Task prompt: Please check every line of the listing for "Would" and copy each line where it is found.

>>>

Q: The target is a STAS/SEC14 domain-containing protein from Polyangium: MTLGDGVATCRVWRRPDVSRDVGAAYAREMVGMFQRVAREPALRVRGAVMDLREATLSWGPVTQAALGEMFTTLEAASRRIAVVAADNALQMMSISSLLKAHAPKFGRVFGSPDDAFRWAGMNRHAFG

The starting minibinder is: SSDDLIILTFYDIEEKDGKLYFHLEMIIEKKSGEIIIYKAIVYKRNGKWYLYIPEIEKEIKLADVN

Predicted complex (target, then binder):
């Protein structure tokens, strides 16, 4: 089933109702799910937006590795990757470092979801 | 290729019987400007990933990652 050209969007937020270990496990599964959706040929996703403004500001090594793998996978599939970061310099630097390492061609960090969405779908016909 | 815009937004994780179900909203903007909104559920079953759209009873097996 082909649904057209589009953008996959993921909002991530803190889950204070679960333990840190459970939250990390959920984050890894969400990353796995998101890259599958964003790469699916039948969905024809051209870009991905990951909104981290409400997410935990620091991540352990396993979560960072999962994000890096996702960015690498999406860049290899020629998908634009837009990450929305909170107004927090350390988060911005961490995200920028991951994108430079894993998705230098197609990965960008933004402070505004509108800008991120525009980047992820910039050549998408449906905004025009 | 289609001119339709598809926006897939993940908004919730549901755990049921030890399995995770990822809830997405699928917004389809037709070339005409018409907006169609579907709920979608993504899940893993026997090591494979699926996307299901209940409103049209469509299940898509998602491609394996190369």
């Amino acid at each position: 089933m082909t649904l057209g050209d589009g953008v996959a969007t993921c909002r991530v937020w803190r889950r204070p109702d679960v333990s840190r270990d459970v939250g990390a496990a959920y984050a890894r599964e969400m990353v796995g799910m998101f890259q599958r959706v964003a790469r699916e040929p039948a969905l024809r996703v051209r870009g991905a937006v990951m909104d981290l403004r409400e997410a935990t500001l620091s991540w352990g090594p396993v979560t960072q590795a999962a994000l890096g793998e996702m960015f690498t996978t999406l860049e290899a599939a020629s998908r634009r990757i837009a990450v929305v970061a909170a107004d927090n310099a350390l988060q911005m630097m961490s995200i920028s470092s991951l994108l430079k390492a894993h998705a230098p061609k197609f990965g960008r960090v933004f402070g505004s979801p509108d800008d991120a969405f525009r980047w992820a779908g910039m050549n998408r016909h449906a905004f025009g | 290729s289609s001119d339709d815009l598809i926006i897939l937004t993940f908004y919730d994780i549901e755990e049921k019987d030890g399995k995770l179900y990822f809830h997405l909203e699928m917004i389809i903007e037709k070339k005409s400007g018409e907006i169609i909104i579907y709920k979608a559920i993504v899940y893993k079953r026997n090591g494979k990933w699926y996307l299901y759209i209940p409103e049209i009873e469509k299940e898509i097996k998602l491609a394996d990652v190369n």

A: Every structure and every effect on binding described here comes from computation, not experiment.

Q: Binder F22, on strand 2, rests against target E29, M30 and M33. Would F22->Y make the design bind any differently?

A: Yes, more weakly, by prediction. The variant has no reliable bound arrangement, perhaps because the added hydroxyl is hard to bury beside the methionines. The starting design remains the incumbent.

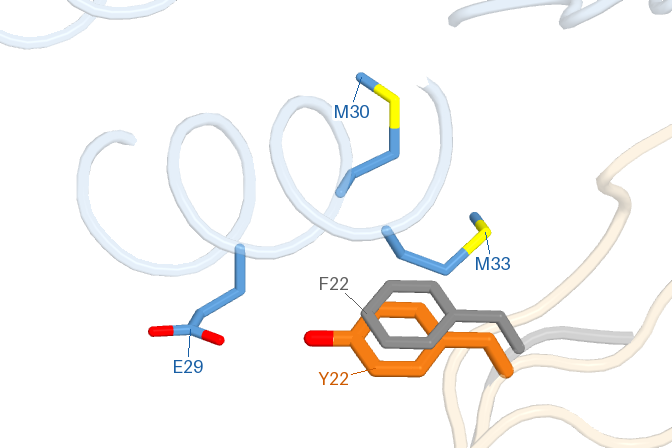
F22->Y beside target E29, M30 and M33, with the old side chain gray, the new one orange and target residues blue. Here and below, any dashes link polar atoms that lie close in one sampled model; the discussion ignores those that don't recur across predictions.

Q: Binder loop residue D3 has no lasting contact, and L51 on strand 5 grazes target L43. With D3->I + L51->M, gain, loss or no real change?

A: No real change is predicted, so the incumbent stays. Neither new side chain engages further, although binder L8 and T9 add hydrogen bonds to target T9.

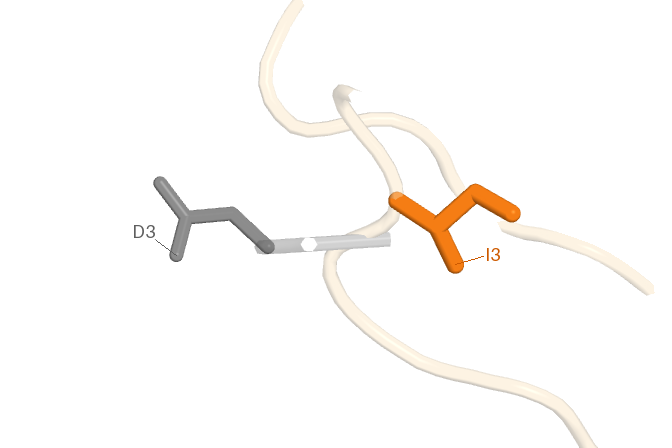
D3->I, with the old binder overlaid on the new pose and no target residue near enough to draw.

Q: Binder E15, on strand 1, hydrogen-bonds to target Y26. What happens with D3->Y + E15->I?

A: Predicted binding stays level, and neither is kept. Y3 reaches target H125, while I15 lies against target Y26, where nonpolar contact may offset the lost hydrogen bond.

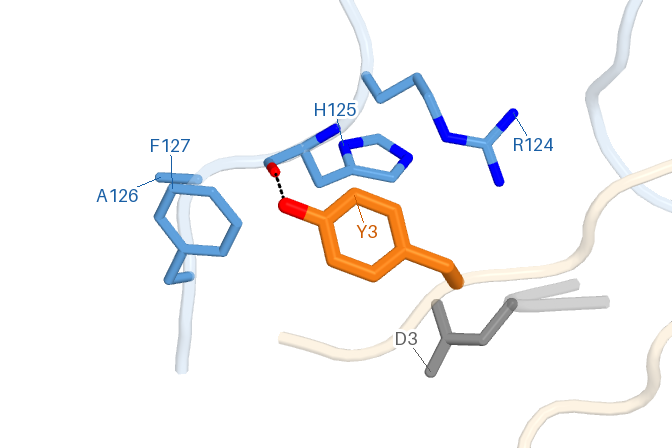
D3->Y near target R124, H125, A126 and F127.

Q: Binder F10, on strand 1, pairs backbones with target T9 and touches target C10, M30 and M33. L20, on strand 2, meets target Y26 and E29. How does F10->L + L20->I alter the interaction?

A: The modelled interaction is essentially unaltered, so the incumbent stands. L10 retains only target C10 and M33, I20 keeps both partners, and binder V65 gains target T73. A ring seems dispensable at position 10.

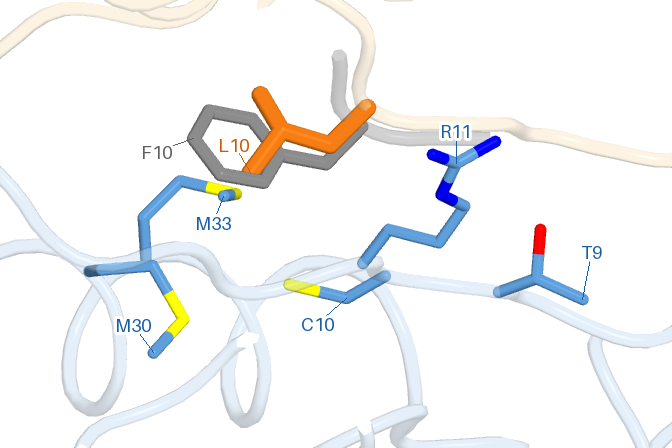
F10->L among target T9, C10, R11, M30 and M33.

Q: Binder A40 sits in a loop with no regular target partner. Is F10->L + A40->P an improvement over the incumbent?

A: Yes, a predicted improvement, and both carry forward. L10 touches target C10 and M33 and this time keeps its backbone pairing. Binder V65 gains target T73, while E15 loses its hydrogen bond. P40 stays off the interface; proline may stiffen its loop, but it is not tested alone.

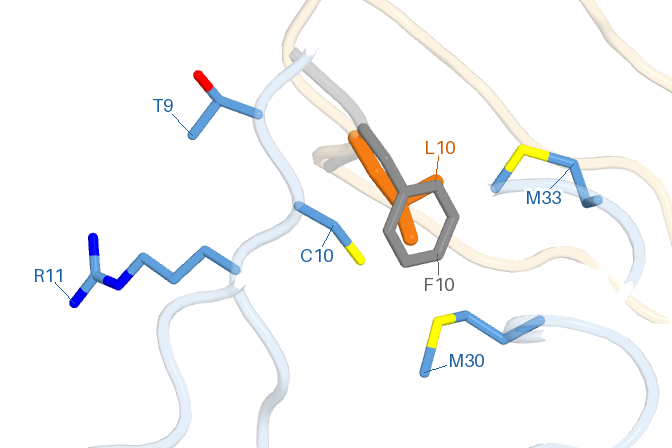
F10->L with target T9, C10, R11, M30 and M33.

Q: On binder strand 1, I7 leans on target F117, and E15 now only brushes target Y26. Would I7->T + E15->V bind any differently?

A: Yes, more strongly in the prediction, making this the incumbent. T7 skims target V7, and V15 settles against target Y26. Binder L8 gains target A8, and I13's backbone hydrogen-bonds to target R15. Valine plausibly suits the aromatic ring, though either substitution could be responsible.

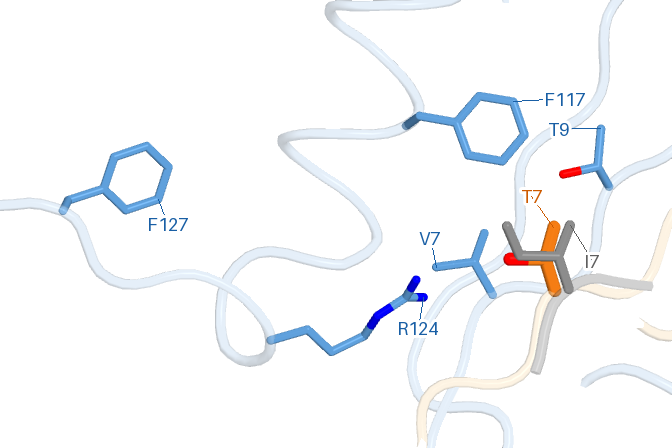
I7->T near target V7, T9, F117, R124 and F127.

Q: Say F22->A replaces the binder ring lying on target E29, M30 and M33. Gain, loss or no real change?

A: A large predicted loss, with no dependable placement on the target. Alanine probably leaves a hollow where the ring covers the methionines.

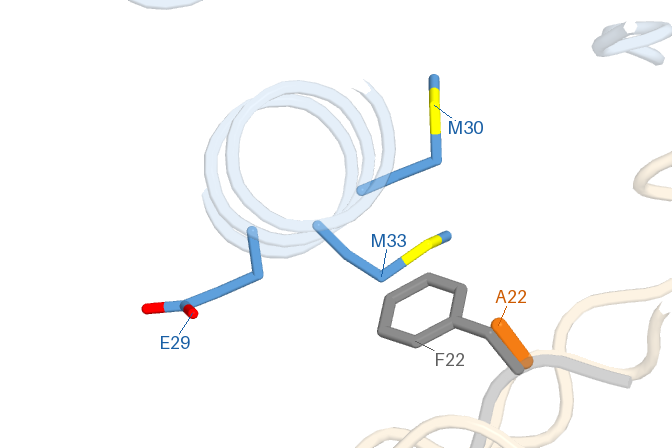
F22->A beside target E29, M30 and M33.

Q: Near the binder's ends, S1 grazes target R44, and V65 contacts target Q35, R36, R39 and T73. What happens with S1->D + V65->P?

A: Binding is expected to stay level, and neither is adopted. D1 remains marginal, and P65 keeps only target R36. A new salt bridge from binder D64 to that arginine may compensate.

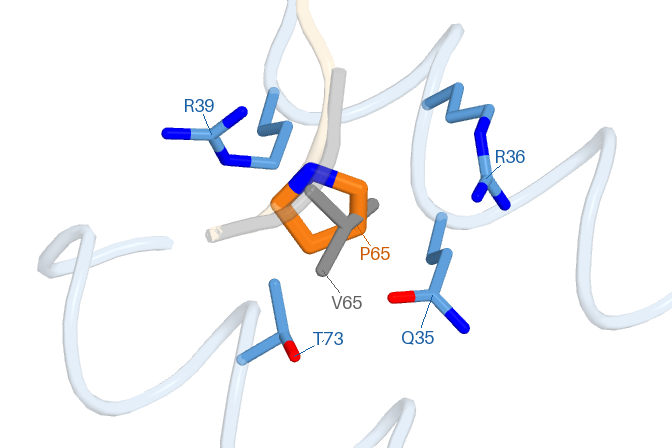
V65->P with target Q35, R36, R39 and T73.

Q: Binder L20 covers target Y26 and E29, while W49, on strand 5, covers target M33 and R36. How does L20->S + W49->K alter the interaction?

<<<

Reply:
Q: Binder F22, on strand 2, rests against target E29, M30 and M33. Would F22->Y make the design bind any differently?
Q: On binder strand 1, I7 leans on target F117, and E15 now only brushes target Y26. Would I7->T + E15->V bind any differently?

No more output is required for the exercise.